» **Exercise brief**:
Give an exact copy of the data that follows, but none of its pictures.

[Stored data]
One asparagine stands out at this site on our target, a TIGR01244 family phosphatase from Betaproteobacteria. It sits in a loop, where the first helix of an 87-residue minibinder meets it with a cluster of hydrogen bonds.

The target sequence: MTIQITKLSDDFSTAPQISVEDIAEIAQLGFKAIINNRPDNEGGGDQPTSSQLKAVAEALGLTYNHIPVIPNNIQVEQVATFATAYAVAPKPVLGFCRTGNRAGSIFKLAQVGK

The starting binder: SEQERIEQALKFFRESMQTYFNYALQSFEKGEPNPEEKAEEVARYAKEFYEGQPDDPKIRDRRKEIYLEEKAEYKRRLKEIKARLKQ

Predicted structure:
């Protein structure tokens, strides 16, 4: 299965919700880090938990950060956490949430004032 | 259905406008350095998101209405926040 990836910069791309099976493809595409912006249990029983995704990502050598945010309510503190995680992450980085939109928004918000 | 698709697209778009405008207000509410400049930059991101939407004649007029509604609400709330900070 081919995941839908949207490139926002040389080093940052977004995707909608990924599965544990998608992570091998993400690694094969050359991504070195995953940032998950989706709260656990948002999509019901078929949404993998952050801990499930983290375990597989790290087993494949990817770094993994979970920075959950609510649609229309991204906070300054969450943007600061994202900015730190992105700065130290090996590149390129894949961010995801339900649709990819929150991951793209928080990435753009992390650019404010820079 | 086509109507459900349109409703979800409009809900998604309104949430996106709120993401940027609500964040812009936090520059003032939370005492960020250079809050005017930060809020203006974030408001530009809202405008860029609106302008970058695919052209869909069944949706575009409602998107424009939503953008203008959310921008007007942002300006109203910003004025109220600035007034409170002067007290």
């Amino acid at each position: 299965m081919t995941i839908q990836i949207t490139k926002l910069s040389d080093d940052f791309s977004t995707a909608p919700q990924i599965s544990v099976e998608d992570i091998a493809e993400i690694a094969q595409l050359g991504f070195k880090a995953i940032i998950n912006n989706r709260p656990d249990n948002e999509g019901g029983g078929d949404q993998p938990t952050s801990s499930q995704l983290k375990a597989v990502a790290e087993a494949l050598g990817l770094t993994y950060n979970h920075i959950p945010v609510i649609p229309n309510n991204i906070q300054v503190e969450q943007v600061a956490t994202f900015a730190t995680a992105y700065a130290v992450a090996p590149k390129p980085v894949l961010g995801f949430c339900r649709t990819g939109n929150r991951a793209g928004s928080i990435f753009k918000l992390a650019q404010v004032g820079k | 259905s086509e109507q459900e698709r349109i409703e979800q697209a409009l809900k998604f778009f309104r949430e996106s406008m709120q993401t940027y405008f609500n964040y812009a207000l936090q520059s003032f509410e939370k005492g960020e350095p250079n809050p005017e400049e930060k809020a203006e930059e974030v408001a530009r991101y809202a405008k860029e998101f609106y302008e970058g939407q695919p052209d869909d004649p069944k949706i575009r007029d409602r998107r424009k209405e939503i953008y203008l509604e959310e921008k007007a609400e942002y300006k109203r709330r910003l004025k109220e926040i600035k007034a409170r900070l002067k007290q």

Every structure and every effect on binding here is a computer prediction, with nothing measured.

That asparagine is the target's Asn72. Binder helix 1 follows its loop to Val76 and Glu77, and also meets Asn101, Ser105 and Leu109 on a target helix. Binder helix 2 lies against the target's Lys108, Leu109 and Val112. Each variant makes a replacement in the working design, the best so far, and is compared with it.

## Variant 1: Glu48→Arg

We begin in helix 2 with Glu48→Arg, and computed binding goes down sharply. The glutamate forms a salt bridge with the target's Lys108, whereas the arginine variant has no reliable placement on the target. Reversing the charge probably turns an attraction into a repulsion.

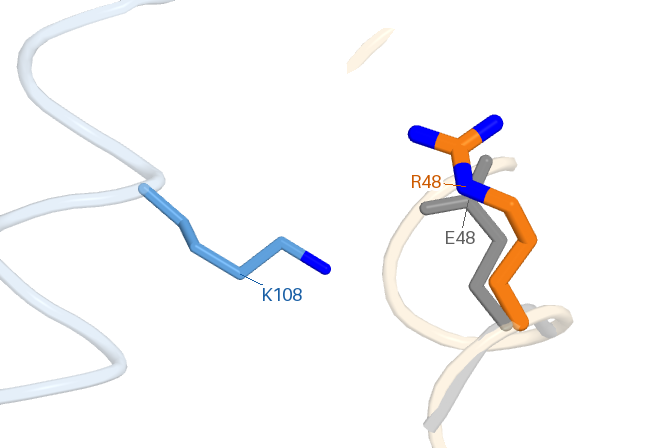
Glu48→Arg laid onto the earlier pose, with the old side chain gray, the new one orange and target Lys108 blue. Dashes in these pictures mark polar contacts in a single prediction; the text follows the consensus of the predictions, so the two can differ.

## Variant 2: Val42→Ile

» **Written reply**:
One asparagine stands out at this site on our target, a TIGR01244 family phosphatase from Betaproteobacteria. It sits in a loop, where the first helix of an 87-residue minibinder meets it with a cluster of hydrogen bonds.

The target sequence: MTIQITKLSDDFSTAPQISVEDIAEIAQLGFKAIINNRPDNEGGGDQPTSSQLKAVAEALGLTYNHIPVIPNNIQVEQVATFATAYAVAPKPVLGFCRTGNRAGSIFKLAQVGK

The starting binder: SEQERIEQALKFFRESMQTYFNYALQSFEKGEPNPEEKAEEVARYAKEFYEGQPDDPKIRDRRKEIYLEEKAEYKRRLKEIKARLKQ

Predicted structure:
């Protein structure tokens, strides 16, 4: 299965919700880090938990950060956490949430004032 | 259905406008350095998101209405926040 990836910069791309099976493809595409912006249990029983995704990502050598945010309510503190995680992450980085939109928004918000 | 698709697209778009405008207000509410400049930059991101939407004649007029509604609400709330900070 081919995941839908949207490139926002040389080093940052977004995707909608990924599965544990998608992570091998993400690694094969050359991504070195995953940032998950989706709260656990948002999509019901078929949404993998952050801990499930983290375990597989790290087993494949990817770094993994979970920075959950609510649609229309991204906070300054969450943007600061994202900015730190992105700065130290090996590149390129894949961010995801339900649709990819929150991951793209928080990435753009992390650019404010820079 | 086509109507459900349109409703979800409009809900998604309104949430996106709120993401940027609500964040812009936090520059003032939370005492960020250079809050005017930060809020203006974030408001530009809202405008860029609106302008970058695919052209869909069944949706575009409602998107424009939503953008203008959310921008007007942002300006109203910003004025109220600035007034409170002067007290």
């Amino acid at each position: 299965m081919t995941i839908q990836i949207t490139k926002l910069s040389d080093d940052f791309s977004t995707a909608p919700q990924i599965s544990v099976e998608d992570i091998a493809e993400i690694a094969q595409l050359g991504f070195k880090a995953i940032i998950n912006n989706r709260p656990d249990n948002e999509g019901g029983g078929d949404q993998p938990t952050s801990s499930q995704l983290k375990a597989v990502a790290e087993a494949l050598g990817l770094t993994y950060n979970h920075i959950p945010v609510i649609p229309n309510n991204i906070q300054v503190e969450q943007v600061a956490t994202f900015a730190t995680a992105y700065a130290v992450a090996p590149k390129p980085v894949l961010g995801f949430c339900r649709t990819g939109n929150r991951a793209g928004s928080i990435f753009k918000l992390a650019q404010v004032g820079k | 259905s086509e109507q459900e698709r349109i409703e979800q697209a409009l809900k998604f778009f309104r949430e996106s406008m709120q993401t940027y405008f609500n964040y812009a207000l936090q520059s003032f509410e939370k005492g960020e350095p250079n809050p005017e400049e930060k809020a203006e930059e974030v408001a530009r991101y809202a405008k860029e998101f609106y302008e970058g939407q695919p052209d869909d004649p069944k949706i575009r007029d409602r998107r424009k209405e939503i953008y203008l509604e959310e921008k007007a609400e942002y300006k109203r709330r910003l004025k109220e926040i600035k007034a409170r900070l002067k007290q």

Every structure and every effect on binding here is a computer prediction, with nothing measured.

That asparagine is the target's Asn72. Binder helix 1 follows its loop to Val76 and Glu77, and also meets Asn101, Ser105 and Leu109 on a target helix. Binder helix 2 lies against the target's Lys108, Leu109 and Val112. Each variant makes a replacement in the working design, the best so far, and is compared with it.

## Variant 1: Glu48→Arg

We begin in helix 2 with Glu48→Arg, and computed binding goes down sharply. The glutamate forms a salt bridge with the target's Lys108, whereas the arginine variant has no reliable placement on the target. Reversing the charge probably turns an attraction into a repulsion.

Glu48→Arg laid onto the earlier pose, with the old side chain gray, the new one orange and target Lys108 blue. Dashes in these pictures mark polar contacts in a single prediction; the text follows the consensus of the predictions, so the two can differ.

## Variant 2: Val42→Ile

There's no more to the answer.